Thirty days later, Victoria Stevens was reunited with her husband’s remains.


*****

With nearly 13,000 deaths each of the past few years—including more than 100 murders—and more than two dozen unsolved cases, you might think that exhumations were a frequent occurrence. Not so. Murphy’s seen four in three years. His predecessor, Ron Flud, the county’s first paid coroner, ordered six in his 19 years leading the office. And he’s certain there were few during the tenure of his former boss, Dr. Otto Ravenholt, who as chief health officer for the county, handled exhumations.

"There just haven’t been many over the years," says Flud, who retired in 2002 and now lives in Cedar City, Utah. "There’s no real record of exhumations, nothing that we’ve kept, anyway."

Back in the ’60s, Flud says, justices of the peace handled the procedure. Then Ravenholt took over. After apprenticing under him, Flud became coroner in January 1991. Of the half-dozen exhumations he ordered, he vividly remembers the homicides, the John or Jane Does dug up because new information surfaced that could possibly lead to solving the crime. One such exhumation involved a little girl, Michelle King, who was exhumed twice.

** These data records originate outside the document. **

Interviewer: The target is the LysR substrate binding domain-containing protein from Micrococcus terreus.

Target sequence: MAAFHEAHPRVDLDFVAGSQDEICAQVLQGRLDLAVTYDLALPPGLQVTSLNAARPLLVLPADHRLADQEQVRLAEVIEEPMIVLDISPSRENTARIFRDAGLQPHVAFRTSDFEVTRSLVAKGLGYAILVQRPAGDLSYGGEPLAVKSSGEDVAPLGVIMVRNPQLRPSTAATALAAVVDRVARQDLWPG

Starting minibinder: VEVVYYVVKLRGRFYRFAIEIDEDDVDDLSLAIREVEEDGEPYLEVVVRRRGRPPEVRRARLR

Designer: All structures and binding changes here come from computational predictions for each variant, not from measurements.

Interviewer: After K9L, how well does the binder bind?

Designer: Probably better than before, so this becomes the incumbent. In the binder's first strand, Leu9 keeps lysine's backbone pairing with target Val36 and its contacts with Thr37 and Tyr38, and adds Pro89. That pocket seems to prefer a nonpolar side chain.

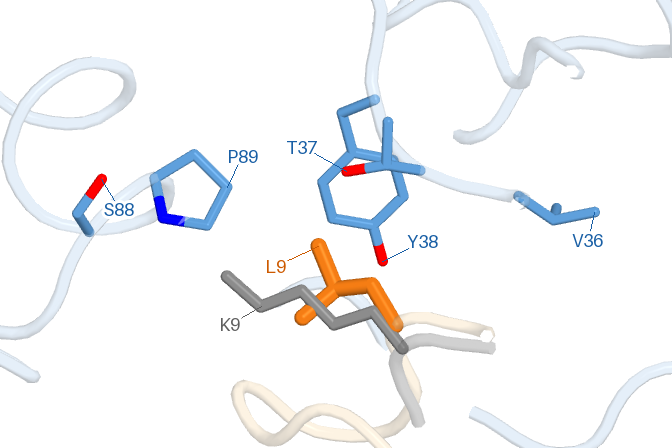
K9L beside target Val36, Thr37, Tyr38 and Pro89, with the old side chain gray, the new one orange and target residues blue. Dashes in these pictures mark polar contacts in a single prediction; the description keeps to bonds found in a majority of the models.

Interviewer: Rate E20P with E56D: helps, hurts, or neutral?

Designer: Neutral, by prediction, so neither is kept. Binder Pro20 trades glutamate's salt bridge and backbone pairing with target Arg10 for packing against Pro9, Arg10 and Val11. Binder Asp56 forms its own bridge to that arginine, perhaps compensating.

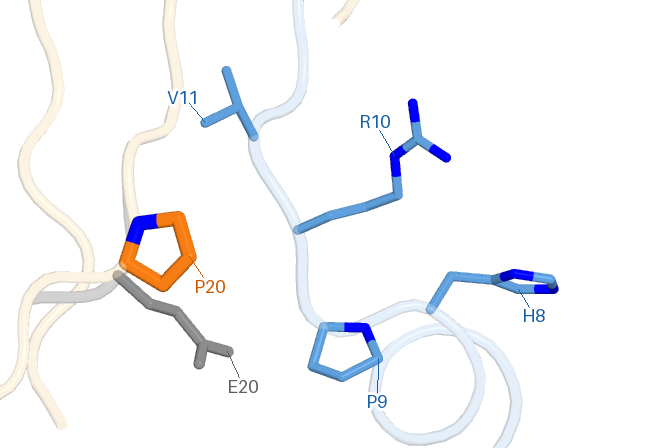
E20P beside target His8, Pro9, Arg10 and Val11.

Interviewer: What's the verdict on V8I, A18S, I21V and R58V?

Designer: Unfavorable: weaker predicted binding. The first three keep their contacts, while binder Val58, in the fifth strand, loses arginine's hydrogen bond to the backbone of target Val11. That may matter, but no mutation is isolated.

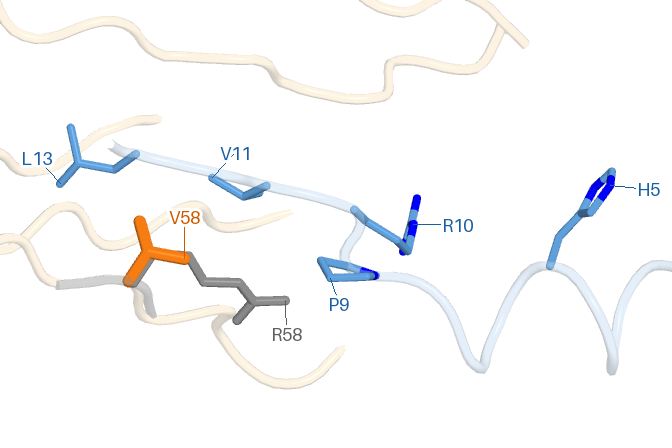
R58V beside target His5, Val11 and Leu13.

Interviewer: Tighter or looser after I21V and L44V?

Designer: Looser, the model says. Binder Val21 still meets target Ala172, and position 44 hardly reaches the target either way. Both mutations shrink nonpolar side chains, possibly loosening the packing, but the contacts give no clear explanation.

"There was an allegation that her mother and her friend were responsible for her death," Flud says. "The DA [District Attorney] bowed out because of a conflict of interest; he knew the victim’s mother. The state took over the investigation and found that when the child had gone to the hospital and died, the hospital did an in-house autopsy, which was inappropriate. The hospital also didn’t notify the coroner until the autopsy was complete. The girl was released to the funeral home and buried. When I came aboard, there was new evidence in the case. A California pathologist looked at the case and asked to exhume her. A year later, the state came back and wanted the body exhumed a second time, which was highly unusual."

Flud says the murder charge ended up getting overturned.


*****

On September 29, Chaz Higgs, 42, Kathy Augustine’s third husband, was arrested and charged with murder. Higgs, a critical care nurse by trade, is accused of poisoning his wife with a potent muscle relaxant. Higgs told authorities his wife died of a heart attack brought on by a stressful campaign for state treasurer; as controller, she was impeached in 2004 for campaign ethics violations.

Her death triggered interest in Charles Augustine’s demise. Higgs was the nurse who treated him in Sunrise Hospital and Medical Center after a stroke. Higgs and Kathy Augustine married three weeks after Charles’ death.

Back at the cemetery, all was silent but for chirping birds and the low hum of a John Deere-type lawnmower clipping grass on a plot 30 yards away.

After the backhoe did its thing, a group of men shoveled dirt, then dug with their hands, securing a strap around the casket. Once the coffin was lifted from the ground, it was placed on a gurney and photographed from every angle. Murphy told the media that it could take three to four months to get toxicology results.

In his office the day after, he stressed the seriousness and solemnity of the occasion: "We do so few of these that we don’t take them lightly."